No quería ser la número uno

PH: Sofía Miranda

Encontrar a una mujer en un cuerpo técnico de fútbol es más difícil que pellizcar un vidrio, sin embargo sí que las hay y Gimnasia tiene el placer de contar con una. Verónica Fuster llega al banco de suplentes de la práctica femenina encadenando una serie de vivencias que la hicieron encontrar su verdadera pasión. Buena suerte y más que suerte: esfuerzo y convicción.

La foto

La última vez que estuvo cerca de Maradona no fue aquella tarde de invierno en Bolívar, cuando sentada en cuclillas sobre su pelota Tango observó con total admiración, a sus cortos seis años, el gol legendario más famoso de la historia de los mundiales.

Cuando frente al televisor de tubo, su cabellera rubia, pura y dorada se sacudió al compás con el que el “de Villa Fiorito” hizo bailar a los ingleses en México. Cuando de manera armónica su melena se confundió con la fascinación por el astro del fútbol. Cuando el festejo de sus padres y el espíritu de aquel combinado masculino se marcaron a fuego en su memoria.

Cientos. Miles. Muchísimos estudios alrededor del globo analizaron el por qué se recuerdan sólo algunos momentos de la infancia. Desde la Universidad de Cambridge hasta la de “Berazachusetts” coinciden en que las remembranzas existen porque los momentos que las originaron resultaron trascendentes para cada persona. Por eso los recuerdos quedan ahí, estampados, indelebles, y como punta de lanza.

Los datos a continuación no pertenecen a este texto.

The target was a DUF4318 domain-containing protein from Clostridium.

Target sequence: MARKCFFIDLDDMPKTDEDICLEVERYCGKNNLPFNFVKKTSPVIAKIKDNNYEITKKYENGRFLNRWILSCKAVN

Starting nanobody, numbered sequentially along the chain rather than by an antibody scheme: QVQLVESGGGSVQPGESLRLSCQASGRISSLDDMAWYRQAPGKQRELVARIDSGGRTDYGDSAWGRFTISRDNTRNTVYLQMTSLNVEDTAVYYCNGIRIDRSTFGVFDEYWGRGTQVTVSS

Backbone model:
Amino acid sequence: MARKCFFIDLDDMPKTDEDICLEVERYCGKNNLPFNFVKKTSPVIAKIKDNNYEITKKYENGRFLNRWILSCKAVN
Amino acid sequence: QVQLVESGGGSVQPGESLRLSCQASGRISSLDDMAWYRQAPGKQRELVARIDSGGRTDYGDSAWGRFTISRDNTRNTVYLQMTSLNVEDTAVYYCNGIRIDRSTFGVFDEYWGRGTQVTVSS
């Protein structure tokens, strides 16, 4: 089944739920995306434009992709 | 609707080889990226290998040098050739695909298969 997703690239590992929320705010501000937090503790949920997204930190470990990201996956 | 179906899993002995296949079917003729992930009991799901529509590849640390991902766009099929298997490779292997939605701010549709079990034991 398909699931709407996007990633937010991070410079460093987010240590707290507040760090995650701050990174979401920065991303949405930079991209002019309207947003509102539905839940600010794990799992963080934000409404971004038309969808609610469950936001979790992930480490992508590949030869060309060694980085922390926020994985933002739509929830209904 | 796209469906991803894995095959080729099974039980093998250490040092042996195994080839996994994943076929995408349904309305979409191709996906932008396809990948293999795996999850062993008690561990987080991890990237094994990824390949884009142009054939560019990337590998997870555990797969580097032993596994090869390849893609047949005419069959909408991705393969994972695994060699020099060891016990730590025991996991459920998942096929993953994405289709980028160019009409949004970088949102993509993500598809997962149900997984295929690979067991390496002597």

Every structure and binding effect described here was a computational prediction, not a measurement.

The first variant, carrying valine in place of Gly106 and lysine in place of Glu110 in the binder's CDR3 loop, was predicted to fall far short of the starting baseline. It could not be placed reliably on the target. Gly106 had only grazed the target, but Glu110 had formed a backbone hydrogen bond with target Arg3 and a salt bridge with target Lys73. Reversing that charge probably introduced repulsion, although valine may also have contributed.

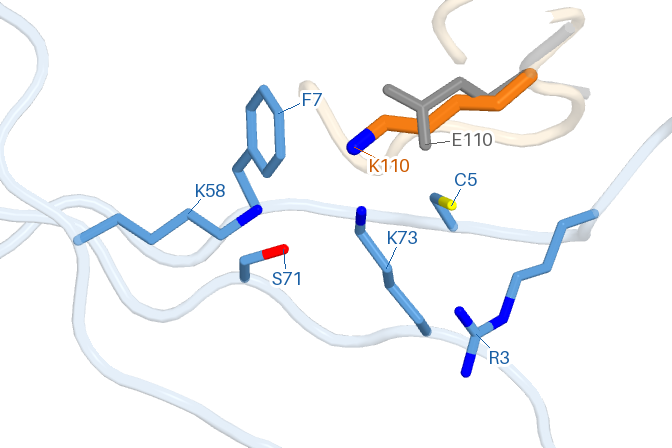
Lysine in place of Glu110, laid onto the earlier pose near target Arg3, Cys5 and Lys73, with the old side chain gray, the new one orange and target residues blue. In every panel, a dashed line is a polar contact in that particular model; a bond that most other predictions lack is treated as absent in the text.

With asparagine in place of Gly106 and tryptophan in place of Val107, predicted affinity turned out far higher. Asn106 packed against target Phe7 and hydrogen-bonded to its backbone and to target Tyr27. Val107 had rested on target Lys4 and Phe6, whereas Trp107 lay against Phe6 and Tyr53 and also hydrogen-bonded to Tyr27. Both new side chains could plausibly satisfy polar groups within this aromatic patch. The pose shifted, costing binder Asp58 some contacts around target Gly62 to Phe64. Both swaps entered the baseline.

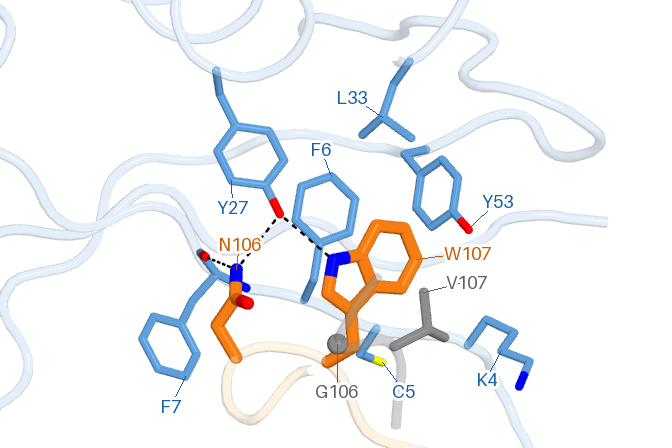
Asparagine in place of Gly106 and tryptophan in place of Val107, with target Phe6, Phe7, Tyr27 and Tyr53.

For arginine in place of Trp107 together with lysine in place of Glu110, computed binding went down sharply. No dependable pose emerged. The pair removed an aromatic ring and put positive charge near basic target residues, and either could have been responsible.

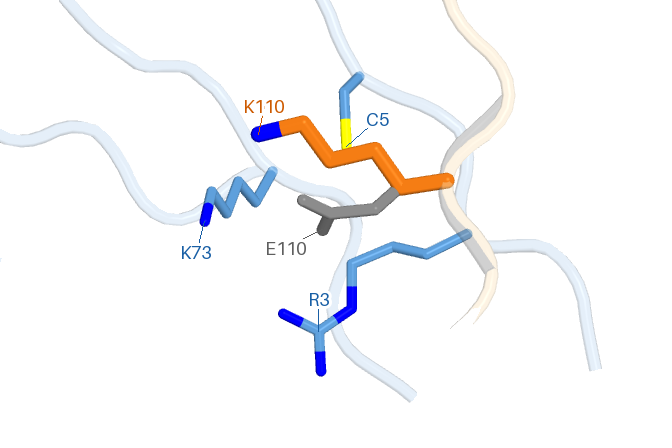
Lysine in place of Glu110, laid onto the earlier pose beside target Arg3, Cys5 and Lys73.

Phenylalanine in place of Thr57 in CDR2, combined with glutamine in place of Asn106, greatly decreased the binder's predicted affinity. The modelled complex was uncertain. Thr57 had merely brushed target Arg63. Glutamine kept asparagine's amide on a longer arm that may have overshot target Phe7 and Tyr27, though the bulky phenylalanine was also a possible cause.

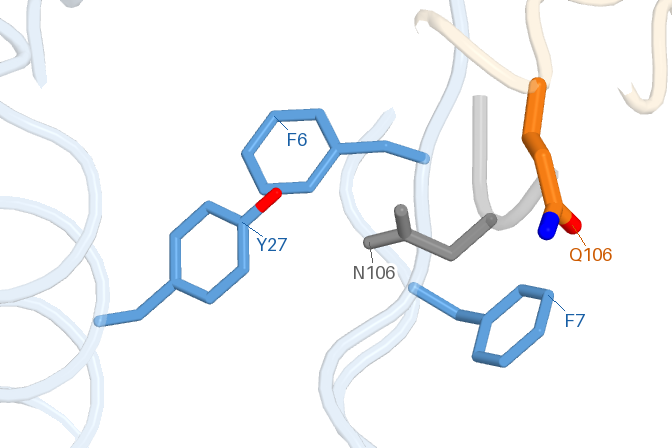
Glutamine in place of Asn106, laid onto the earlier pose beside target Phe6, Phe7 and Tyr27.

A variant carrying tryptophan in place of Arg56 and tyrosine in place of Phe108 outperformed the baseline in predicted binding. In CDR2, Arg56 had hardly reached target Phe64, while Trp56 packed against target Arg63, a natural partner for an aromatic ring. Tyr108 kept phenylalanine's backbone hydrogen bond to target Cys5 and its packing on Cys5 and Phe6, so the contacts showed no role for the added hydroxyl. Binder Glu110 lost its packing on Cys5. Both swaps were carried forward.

La última vez que vio a Maradona fue treinta años después de aquel mundial, portando -con total determinación y osadía- los guantes de arquera, con unos cuantos partidos consecutivos como custodio el arco de Villa San Carlos en su haber, y con el sueño de ser delantera de fútbol devenido en pasión por los tres palos. Eso sí, cuando vio al Diego llegar al barrio San Emilio para acompañar a su por entonces compañera al Club Luján, no lo dudó.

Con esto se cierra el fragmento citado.